→ **TASK**
Show every line from the data below that includes "prediction".

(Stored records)
****************

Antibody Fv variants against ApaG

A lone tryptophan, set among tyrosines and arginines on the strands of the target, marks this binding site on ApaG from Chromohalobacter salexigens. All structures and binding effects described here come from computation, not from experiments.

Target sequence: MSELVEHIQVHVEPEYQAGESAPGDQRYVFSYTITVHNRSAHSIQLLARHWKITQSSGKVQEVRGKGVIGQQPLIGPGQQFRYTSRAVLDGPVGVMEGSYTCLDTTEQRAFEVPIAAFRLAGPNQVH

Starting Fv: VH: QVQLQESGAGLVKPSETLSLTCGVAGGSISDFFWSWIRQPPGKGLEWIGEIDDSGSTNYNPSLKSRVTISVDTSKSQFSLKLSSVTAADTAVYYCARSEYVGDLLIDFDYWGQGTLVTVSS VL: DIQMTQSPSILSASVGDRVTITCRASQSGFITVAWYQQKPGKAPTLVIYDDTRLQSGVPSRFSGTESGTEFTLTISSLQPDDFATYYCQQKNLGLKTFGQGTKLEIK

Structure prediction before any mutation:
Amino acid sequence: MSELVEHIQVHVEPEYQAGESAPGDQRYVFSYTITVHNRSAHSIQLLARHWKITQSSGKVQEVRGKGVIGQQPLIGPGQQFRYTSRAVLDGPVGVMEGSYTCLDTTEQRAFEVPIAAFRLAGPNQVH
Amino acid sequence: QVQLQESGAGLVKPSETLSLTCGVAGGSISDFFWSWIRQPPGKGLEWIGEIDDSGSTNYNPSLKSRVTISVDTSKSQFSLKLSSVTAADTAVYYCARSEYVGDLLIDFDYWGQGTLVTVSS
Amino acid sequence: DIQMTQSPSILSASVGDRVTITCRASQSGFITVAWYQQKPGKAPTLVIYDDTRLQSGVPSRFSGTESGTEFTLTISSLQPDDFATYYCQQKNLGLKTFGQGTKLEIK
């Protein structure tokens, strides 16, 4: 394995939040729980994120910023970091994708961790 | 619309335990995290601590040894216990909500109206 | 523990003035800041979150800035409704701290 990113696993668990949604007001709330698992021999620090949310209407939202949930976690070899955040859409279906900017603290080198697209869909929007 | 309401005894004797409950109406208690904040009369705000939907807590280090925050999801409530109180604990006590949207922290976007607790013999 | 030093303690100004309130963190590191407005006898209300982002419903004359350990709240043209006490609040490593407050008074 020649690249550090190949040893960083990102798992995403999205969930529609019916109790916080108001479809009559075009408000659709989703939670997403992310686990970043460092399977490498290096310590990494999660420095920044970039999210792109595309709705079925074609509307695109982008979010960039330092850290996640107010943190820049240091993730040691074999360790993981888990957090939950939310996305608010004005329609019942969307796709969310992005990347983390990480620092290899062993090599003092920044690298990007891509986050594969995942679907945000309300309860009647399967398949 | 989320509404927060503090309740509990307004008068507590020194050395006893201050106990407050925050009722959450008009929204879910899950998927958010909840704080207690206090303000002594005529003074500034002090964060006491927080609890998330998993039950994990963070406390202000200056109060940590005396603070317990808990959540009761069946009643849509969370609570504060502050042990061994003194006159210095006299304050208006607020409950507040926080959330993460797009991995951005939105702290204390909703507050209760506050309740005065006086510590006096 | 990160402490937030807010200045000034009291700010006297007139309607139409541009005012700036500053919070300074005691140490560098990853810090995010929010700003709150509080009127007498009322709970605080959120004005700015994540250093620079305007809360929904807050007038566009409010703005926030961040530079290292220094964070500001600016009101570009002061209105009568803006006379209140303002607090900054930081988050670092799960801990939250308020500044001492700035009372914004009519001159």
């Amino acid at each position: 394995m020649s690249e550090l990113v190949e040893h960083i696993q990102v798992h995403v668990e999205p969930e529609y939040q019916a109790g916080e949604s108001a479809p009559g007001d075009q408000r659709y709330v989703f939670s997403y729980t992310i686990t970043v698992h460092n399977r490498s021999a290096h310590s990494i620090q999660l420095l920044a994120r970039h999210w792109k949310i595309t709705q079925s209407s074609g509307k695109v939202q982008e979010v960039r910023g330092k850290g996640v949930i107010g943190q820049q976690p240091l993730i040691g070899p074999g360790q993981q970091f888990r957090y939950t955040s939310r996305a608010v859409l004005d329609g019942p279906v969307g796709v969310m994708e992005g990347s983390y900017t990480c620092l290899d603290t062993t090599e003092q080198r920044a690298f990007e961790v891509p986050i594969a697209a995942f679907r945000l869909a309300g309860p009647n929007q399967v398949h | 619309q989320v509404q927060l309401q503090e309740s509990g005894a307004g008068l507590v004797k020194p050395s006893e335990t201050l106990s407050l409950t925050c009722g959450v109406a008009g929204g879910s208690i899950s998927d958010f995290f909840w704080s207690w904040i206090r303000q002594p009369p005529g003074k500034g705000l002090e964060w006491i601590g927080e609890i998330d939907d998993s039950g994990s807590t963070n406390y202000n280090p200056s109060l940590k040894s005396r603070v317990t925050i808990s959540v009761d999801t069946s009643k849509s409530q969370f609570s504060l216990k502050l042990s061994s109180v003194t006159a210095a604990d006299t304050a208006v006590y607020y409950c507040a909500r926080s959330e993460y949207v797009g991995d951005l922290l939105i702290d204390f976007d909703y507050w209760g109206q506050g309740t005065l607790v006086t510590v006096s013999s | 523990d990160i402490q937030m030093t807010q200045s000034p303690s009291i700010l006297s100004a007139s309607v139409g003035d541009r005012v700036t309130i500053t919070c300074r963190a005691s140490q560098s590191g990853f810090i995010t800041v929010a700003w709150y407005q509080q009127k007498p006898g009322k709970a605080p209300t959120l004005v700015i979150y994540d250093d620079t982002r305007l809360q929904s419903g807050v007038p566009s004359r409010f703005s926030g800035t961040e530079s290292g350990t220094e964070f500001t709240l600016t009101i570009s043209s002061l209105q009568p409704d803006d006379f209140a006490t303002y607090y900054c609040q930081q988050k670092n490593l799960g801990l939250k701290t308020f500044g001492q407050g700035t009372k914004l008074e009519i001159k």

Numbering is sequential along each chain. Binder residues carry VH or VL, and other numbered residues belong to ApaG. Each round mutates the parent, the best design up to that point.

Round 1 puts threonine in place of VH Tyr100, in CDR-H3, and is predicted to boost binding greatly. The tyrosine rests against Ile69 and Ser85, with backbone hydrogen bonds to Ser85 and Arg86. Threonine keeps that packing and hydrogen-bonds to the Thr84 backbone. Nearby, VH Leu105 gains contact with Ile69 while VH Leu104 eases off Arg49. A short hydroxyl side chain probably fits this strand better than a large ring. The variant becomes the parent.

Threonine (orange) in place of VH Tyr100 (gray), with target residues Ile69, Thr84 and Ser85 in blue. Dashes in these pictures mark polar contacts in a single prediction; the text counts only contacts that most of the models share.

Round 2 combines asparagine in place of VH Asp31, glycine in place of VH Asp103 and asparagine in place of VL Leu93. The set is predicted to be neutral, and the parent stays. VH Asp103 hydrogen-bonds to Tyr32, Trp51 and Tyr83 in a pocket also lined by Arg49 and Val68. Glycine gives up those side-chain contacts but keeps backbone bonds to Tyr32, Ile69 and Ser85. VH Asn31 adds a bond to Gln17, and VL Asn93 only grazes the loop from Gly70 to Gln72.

****************

→ **RESPONSE**
Structure prediction before any mutation:
Threonine (orange) in place of VH Tyr100 (gray), with target residues Ile69, Thr84 and Ser85 in blue. Dashes in these pictures mark polar contacts in a single prediction; the text counts only contacts that most of the models share.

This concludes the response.